Nouvel arrêt/dernier arrêt : Esquibien, Finistère, un bout de monde. Le voyageur : Olivier Hodasava. Un voyageur virtuel. Il arpente quotidiennement les artères du monde de Google Street View. Quand l’image saisie devient le réel ultime de la fiction commune… Pour Unidivers, l’arpenteur – qui se fait un peu géomètre – a avancé pendant un an à la façon d’un fildefériste sur une ligne (presque) imaginaire : le 48e parallèle Nord. La latitude sur laquelle est située la ville de Rennes.
Voyager, c’est bien utile, ça fait travailler l’imagination. Tout le reste n’est que déceptions et fatigues. Notre voyage à nous est entièrement imaginaire. Voilà sa force. Il va de la vie à la mort. Hommes, bêtes, villes et choses, tout est imaginé. C’est un roman, rien qu’une histoire fictive. Littré le dit, qui ne se trompe jamais. Et puis d’abord tout le monde peut en faire autant. Il suffit de fermer les yeux. C’est de l’autre côté de la vie. (Céline, Voyage au bout de la nuit)

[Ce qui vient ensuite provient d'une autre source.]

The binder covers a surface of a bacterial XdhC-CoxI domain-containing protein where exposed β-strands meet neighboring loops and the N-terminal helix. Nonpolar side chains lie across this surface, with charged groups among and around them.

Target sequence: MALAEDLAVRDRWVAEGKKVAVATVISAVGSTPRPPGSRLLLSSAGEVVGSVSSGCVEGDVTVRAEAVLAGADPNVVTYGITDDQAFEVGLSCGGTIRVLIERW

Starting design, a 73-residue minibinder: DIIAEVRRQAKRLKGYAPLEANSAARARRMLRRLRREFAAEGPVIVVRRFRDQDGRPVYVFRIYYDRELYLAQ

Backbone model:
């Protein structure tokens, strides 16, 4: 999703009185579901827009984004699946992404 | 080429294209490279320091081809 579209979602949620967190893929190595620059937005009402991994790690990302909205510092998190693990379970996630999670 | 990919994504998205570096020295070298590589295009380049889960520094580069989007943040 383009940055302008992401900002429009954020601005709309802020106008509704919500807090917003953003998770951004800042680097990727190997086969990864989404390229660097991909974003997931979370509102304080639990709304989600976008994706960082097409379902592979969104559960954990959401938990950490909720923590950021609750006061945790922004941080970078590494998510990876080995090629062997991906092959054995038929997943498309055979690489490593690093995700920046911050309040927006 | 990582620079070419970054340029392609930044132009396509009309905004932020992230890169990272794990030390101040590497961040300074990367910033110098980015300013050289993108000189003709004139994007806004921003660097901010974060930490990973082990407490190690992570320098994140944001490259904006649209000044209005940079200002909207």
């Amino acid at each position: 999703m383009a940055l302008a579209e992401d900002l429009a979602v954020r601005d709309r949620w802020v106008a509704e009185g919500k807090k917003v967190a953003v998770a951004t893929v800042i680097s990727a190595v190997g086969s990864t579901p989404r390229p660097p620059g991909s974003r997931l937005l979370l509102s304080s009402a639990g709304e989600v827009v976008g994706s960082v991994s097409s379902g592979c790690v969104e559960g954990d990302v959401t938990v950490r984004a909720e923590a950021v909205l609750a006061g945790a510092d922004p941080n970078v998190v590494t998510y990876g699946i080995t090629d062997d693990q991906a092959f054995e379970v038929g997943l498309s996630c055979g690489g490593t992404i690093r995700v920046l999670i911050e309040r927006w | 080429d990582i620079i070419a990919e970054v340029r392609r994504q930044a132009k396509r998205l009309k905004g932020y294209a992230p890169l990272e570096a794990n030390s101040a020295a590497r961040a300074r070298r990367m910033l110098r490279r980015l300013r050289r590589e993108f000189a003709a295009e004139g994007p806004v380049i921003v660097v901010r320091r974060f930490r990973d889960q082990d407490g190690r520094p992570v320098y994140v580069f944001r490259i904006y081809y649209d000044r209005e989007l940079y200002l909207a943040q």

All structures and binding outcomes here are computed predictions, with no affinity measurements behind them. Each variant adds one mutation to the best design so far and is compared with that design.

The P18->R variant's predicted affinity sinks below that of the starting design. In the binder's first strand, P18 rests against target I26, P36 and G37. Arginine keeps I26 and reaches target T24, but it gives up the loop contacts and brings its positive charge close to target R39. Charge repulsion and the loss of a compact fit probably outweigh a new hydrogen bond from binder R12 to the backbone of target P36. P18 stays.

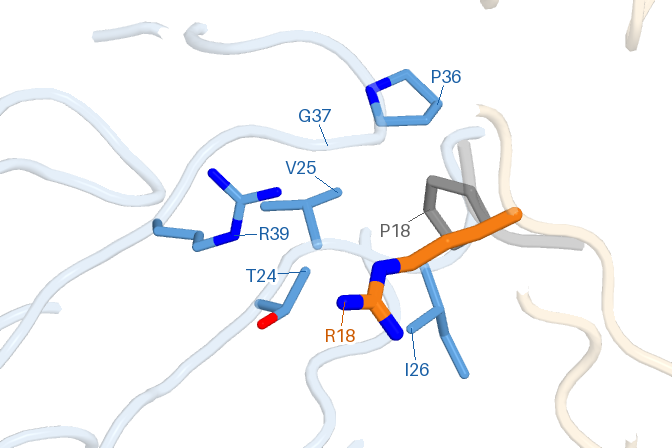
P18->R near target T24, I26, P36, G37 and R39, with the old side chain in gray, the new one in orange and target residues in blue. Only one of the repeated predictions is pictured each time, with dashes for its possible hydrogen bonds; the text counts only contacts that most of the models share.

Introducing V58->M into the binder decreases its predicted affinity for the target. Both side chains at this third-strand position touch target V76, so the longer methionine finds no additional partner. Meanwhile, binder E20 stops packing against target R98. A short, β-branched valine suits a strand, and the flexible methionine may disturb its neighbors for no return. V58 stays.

Je me suis garé sur une bande de terre à l’ouest d’Esquibien, face à l’océan. C’est un peu un retour aux sources. Non pas à ma première chronique – ma première chronique, c’était à Rajka en Hongrie – mais à la suivante. Celle-ci commençait par ces mots : « C’est par Esquibien que le 48e parallèle Nord pénètre l’Europe. » Je me souviens avoir imaginé, à l’époque, l’au-delà des mers, le point de terre précédent sur le globe : la côte canadienne, Hants Harbour, Lower Island Cove…
Assis dans cette voiture face à l’infini, je repense à tout cela – à ces traits arbitraires, parallèles, méridiens – que les hommes se plaisent à dessiner pour lier les espaces si proches à l’échelle de l’Univers, si lointains à celle d’un simple globe.
Le vent, par bourrasques, secoue la voiture. Je n’ose imaginer ce que ça donnerait un jour de tempête.
Les nuages filent dans le ciel. Sans être météorologue, il est facile de pressentir qu’ils vont bientôt s’agréger pour se faire menaçants. La matinée touche à sa fin. Je me demande ce que je vais bien pouvoir faire du reste de la journée. On se figure toujours que les gens qui voyagent vivent chaque jour mille péripéties, qu’ils se déplacent sans cesse, découvrent, visitent, rencontrent… On ne se figure ni les temps morts ni l’ennui.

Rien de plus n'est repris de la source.